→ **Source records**
※
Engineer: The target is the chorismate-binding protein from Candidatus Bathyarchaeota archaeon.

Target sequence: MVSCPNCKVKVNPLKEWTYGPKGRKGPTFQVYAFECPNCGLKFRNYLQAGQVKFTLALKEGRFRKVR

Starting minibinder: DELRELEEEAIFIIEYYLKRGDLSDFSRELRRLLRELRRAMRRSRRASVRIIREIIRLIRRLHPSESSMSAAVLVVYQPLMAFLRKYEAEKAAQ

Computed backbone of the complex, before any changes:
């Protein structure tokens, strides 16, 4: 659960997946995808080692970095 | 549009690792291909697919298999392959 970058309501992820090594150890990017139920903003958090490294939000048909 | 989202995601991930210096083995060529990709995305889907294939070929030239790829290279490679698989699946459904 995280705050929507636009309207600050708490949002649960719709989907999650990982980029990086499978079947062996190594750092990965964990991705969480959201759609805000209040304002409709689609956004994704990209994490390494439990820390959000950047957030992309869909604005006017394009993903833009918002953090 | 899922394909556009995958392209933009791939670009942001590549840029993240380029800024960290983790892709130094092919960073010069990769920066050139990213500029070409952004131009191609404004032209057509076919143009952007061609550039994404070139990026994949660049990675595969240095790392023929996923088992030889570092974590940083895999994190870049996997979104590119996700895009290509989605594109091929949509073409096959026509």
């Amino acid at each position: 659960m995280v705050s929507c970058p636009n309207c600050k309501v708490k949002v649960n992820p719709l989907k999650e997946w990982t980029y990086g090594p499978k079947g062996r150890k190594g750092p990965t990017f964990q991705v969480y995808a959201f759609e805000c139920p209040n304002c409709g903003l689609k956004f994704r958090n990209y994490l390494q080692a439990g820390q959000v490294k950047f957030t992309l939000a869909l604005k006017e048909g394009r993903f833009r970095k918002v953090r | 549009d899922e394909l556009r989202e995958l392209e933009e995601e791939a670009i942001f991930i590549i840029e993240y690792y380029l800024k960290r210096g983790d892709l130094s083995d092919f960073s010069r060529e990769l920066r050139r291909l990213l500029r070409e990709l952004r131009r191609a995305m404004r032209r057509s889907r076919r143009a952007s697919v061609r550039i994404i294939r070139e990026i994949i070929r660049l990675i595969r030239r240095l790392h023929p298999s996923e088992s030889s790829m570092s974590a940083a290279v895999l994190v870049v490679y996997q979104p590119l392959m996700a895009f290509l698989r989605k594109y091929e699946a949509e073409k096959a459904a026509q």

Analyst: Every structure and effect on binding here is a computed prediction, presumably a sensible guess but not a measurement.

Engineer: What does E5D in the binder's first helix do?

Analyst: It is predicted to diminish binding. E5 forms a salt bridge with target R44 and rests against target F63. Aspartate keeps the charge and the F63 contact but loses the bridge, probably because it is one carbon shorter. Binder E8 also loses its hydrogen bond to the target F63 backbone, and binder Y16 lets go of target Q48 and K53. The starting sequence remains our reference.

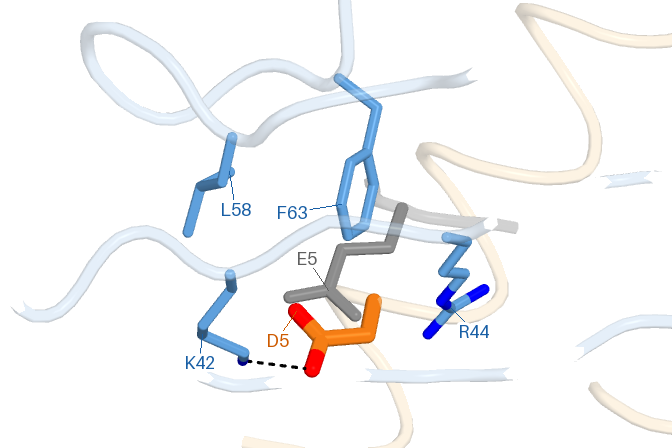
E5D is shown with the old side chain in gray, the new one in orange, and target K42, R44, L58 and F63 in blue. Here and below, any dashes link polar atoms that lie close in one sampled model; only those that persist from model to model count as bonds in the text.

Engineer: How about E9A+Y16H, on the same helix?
※
→ **Exercise directions**
Based on the records above, how many lines hold the string "helix"? Answer with the number by itself.

→ **Response to this exercise**
2